── Exercise materials

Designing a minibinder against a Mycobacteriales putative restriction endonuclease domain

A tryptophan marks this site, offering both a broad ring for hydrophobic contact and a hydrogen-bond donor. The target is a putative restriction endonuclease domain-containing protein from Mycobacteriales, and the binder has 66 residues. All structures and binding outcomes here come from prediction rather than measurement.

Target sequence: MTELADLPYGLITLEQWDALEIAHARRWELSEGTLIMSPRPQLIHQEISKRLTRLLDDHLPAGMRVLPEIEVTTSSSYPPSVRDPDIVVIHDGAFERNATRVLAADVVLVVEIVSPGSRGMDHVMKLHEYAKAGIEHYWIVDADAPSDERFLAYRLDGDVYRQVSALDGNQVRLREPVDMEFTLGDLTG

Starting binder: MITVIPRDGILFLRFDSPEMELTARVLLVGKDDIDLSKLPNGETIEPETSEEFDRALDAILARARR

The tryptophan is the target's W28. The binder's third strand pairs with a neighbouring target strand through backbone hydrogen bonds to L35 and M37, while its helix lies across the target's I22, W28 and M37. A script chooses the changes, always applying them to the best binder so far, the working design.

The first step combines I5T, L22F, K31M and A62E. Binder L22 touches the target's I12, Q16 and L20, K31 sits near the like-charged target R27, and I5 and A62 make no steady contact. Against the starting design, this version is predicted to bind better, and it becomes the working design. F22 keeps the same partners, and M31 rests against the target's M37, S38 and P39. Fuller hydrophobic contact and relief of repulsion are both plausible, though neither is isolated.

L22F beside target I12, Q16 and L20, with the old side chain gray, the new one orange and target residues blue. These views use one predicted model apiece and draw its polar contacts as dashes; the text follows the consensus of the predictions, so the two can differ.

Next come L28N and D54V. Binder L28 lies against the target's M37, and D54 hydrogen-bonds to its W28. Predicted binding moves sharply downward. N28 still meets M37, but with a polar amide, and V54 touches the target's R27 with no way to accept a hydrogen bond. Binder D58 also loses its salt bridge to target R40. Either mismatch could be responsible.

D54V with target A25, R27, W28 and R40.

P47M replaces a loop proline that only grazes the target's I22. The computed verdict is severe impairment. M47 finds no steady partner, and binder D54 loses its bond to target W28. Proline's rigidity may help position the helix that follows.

────
── Exercise materials

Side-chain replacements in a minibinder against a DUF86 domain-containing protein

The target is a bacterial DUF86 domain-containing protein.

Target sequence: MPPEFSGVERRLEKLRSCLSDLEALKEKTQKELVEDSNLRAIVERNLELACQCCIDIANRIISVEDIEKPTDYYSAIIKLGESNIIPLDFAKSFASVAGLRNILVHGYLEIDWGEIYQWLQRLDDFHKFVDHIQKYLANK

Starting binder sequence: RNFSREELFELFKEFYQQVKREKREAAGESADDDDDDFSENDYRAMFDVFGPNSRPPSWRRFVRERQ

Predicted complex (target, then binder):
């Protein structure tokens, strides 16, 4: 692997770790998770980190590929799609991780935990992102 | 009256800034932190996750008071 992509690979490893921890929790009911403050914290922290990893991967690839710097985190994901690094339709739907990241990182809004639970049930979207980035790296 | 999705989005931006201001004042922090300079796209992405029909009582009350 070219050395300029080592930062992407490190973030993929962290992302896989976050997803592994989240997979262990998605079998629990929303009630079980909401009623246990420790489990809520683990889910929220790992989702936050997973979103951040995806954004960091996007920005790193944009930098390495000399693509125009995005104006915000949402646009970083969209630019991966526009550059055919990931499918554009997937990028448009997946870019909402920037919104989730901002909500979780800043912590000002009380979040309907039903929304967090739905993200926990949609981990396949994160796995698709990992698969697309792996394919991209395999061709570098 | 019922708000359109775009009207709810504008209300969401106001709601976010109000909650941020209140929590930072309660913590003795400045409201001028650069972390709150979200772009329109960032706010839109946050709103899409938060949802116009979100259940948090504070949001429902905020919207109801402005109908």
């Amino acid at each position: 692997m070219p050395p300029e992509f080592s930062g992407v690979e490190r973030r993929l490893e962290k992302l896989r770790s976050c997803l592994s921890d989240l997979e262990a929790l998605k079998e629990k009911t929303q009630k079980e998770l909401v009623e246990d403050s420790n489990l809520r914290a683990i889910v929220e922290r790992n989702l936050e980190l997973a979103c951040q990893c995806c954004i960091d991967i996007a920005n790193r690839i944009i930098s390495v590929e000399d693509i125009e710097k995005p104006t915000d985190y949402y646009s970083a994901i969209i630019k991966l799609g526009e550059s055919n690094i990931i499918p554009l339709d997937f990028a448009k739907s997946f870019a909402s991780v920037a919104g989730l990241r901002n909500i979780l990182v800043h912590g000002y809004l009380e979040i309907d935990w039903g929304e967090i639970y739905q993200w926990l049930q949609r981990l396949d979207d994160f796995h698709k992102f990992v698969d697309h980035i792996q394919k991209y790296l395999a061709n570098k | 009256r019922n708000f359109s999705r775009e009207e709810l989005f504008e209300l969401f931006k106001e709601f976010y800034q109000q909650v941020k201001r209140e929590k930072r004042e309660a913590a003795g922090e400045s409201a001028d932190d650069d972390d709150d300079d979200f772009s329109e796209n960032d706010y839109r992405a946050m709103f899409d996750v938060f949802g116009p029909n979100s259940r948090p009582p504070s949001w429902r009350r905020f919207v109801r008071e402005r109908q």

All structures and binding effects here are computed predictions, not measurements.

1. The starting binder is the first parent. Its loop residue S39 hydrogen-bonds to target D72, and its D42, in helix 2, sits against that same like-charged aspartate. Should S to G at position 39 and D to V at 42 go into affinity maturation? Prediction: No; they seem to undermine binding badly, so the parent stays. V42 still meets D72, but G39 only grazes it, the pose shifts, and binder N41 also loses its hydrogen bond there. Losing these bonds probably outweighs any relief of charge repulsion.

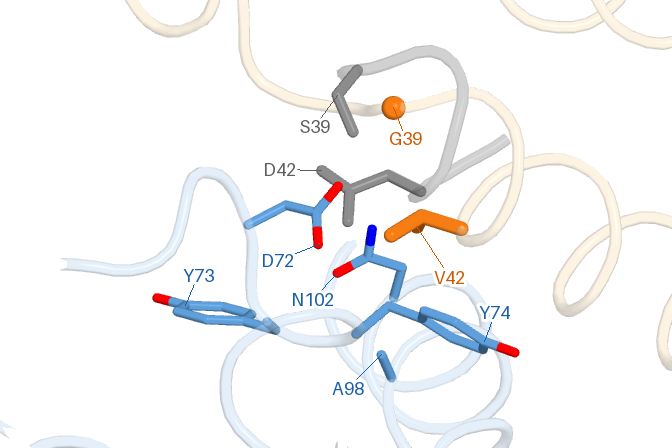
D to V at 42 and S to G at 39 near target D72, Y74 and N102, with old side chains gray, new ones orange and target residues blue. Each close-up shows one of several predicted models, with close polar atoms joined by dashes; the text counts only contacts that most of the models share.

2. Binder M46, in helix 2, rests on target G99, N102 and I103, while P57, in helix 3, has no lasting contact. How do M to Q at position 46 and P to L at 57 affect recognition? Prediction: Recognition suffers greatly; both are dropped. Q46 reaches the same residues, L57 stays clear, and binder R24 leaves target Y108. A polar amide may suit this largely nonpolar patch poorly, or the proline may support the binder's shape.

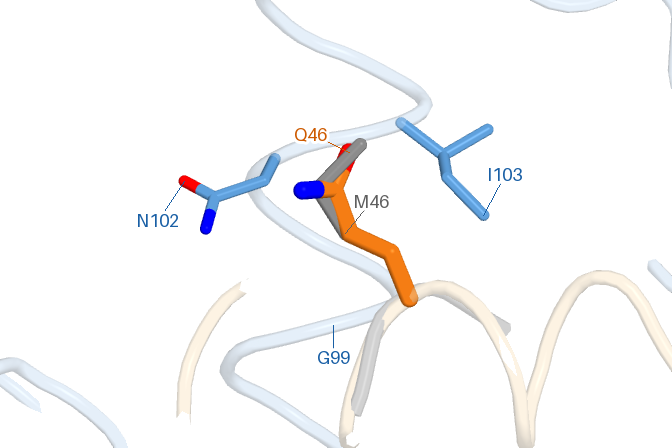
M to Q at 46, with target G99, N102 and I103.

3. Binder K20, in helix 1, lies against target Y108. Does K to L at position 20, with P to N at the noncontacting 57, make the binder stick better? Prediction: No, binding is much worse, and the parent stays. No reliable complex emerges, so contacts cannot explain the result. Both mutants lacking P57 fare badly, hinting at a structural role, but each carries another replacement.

────

Problem details
Reproduce exactly the lines of the records above from the one with "Designing a minibinder" to the one with "L22F beside target", both included, and leave out everything else.

Written reply
Designing a minibinder against a Mycobacteriales putative restriction endonuclease domain

A tryptophan marks this site, offering both a broad ring for hydrophobic contact and a hydrogen-bond donor. The target is a putative restriction endonuclease domain-containing protein from Mycobacteriales, and the binder has 66 residues. All structures and binding outcomes here come from prediction rather than measurement.

Target sequence: MTELADLPYGLITLEQWDALEIAHARRWELSEGTLIMSPRPQLIHQEISKRLTRLLDDHLPAGMRVLPEIEVTTSSSYPPSVRDPDIVVIHDGAFERNATRVLAADVVLVVEIVSPGSRGMDHVMKLHEYAKAGIEHYWIVDADAPSDERFLAYRLDGDVYRQVSALDGNQVRLREPVDMEFTLGDLTG

Starting binder: MITVIPRDGILFLRFDSPEMELTARVLLVGKDDIDLSKLPNGETIEPETSEEFDRALDAILARARR

The tryptophan is the target's W28. The binder's third strand pairs with a neighbouring target strand through backbone hydrogen bonds to L35 and M37, while its helix lies across the target's I22, W28 and M37. A script chooses the changes, always applying them to the best binder so far, the working design.

The first step combines I5T, L22F, K31M and A62E. Binder L22 touches the target's I12, Q16 and L20, K31 sits near the like-charged target R27, and I5 and A62 make no steady contact. Against the starting design, this version is predicted to bind better, and it becomes the working design. F22 keeps the same partners, and M31 rests against the target's M37, S38 and P39. Fuller hydrophobic contact and relief of repulsion are both plausible, though neither is isolated.

L22F beside target I12, Q16 and L20, with the old side chain gray, the new one orange and target residues blue. These views use one predicted model apiece and draw its polar contacts as dashes; the text follows the consensus of the predictions, so the two can differ.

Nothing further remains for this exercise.